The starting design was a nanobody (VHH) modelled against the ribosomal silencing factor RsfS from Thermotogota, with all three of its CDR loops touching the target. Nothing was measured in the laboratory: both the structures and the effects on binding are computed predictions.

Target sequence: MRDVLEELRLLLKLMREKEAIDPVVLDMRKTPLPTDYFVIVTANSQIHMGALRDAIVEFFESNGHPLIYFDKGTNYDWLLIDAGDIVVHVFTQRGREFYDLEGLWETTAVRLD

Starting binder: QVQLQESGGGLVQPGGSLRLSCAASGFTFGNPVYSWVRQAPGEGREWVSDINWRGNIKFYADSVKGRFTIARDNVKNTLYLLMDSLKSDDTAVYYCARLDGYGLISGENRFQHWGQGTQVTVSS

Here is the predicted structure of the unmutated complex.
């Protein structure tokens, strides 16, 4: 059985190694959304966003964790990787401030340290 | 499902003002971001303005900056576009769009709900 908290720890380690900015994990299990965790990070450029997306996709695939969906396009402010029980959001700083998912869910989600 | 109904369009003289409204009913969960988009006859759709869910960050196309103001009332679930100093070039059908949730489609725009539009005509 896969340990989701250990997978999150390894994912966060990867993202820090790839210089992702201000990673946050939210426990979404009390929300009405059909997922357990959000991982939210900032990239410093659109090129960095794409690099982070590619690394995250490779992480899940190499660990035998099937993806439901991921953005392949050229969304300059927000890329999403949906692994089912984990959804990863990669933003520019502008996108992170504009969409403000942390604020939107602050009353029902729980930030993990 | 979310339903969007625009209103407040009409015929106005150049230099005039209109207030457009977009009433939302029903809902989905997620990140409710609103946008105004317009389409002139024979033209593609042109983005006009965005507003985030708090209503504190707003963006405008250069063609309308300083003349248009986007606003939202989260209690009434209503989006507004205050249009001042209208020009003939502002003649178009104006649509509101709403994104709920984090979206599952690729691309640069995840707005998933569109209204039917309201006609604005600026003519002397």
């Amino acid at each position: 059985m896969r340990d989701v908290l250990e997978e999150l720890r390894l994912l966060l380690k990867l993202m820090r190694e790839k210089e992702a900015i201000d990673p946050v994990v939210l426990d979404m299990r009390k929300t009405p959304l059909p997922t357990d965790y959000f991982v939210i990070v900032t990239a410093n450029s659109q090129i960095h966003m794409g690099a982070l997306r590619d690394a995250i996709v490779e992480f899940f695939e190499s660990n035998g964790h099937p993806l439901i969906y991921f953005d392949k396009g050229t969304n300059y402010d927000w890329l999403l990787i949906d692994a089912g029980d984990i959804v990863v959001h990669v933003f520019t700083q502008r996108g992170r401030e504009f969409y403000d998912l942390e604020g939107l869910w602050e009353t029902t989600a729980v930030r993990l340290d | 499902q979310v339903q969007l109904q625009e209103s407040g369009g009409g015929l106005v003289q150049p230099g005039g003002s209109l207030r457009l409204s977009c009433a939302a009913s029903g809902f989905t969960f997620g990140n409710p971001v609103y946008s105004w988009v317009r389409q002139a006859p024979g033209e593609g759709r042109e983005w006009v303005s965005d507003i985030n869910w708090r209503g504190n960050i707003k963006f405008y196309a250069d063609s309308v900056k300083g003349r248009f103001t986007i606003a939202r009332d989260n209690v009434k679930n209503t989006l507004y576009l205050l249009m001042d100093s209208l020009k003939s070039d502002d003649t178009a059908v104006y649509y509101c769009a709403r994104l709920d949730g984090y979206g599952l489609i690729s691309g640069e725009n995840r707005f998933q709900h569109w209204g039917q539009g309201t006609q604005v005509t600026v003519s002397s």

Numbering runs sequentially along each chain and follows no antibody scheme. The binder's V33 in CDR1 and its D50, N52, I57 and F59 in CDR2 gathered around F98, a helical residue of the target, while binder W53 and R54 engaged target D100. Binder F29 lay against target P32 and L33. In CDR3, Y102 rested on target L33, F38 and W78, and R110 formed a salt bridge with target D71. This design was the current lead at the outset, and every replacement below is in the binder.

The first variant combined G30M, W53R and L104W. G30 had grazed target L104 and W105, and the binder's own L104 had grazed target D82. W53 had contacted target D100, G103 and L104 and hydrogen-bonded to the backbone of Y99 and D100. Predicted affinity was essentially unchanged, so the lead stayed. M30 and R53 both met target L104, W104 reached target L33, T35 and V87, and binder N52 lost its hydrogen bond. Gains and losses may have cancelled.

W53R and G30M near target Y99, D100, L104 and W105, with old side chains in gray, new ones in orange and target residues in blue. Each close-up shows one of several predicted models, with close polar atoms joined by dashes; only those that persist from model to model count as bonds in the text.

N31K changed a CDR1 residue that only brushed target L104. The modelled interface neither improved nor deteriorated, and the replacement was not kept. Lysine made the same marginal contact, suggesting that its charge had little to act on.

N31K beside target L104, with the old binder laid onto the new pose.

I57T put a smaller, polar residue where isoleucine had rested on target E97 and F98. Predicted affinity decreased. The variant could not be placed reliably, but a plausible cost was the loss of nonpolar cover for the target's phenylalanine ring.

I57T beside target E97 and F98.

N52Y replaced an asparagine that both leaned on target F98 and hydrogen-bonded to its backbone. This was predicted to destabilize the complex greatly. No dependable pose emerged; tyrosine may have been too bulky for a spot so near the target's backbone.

────────

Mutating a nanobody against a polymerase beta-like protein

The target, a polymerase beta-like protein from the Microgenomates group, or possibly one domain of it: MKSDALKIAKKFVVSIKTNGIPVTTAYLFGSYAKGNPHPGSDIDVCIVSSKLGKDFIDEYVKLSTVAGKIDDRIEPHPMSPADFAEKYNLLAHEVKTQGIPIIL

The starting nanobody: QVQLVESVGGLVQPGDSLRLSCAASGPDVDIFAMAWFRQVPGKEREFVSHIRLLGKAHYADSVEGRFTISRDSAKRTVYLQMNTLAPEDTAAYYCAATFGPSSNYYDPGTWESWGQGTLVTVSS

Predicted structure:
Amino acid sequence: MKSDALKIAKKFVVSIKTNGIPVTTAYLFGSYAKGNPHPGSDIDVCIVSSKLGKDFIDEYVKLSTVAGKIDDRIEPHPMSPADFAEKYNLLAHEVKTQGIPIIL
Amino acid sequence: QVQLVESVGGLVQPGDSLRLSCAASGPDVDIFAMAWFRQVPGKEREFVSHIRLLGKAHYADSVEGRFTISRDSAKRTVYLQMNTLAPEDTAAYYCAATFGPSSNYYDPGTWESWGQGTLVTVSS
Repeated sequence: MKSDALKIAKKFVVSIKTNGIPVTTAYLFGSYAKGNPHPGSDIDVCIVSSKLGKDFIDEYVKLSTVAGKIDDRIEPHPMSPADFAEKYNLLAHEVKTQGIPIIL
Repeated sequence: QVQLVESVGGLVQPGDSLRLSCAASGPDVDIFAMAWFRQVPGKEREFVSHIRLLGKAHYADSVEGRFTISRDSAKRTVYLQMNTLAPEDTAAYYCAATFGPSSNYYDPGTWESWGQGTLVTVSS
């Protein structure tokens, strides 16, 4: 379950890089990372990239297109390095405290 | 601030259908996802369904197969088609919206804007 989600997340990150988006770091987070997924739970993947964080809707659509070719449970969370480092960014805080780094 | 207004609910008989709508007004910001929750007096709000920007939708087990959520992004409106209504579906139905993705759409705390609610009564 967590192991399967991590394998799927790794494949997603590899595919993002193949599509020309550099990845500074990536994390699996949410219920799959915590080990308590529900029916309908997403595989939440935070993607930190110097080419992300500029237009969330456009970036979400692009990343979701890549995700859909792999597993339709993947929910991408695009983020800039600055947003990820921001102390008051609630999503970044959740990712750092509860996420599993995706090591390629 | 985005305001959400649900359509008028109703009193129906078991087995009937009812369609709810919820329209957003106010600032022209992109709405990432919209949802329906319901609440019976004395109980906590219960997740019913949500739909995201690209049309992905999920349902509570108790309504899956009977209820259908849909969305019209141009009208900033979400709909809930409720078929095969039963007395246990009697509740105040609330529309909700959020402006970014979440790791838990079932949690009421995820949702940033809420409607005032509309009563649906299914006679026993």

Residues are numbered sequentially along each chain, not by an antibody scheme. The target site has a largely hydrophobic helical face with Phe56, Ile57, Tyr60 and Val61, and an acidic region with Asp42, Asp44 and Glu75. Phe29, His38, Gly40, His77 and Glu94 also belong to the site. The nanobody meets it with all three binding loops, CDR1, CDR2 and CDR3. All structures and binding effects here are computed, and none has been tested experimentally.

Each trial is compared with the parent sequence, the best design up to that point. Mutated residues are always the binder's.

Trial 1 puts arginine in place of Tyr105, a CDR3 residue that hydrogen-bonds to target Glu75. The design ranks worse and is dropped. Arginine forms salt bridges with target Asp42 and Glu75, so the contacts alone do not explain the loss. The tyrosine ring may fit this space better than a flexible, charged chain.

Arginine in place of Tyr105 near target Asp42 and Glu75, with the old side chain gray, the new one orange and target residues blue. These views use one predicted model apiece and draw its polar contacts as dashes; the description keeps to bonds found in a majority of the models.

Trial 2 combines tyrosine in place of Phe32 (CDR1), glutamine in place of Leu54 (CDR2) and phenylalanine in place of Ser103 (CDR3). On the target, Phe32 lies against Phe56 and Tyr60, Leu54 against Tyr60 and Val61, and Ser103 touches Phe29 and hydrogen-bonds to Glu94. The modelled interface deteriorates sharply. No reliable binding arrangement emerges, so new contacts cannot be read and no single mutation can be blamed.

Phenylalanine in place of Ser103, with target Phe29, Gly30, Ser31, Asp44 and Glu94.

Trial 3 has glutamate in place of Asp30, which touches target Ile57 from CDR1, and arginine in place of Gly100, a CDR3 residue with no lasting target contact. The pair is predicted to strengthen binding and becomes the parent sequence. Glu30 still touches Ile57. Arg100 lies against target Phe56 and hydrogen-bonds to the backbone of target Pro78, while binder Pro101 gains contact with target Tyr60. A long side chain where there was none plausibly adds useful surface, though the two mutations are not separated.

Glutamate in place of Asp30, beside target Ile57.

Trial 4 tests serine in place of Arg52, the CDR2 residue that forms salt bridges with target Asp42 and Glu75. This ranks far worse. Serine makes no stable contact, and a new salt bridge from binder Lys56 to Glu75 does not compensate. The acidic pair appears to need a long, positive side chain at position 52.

────────

▸ Exercise objective: Only the lines above from the line containing "Each trial is" through the line containing "Arginine in place of Tyr105 near" should be retyped, exactly and with both ends included.

▸ Solution:
Each trial is compared with the parent sequence, the best design up to that point. Mutated residues are always the binder's.

Trial 1 puts arginine in place of Tyr105, a CDR3 residue that hydrogen-bonds to target Glu75. The design ranks worse and is dropped. Arginine forms salt bridges with target Asp42 and Glu75, so the contacts alone do not explain the loss. The tyrosine ring may fit this space better than a flexible, charged chain.

Arginine in place of Tyr105 near target Asp42 and Glu75, with the old side chain gray, the new one orange and target residues blue. These views use one predicted model apiece and draw its polar contacts as dashes; the description keeps to bonds found in a majority of the models.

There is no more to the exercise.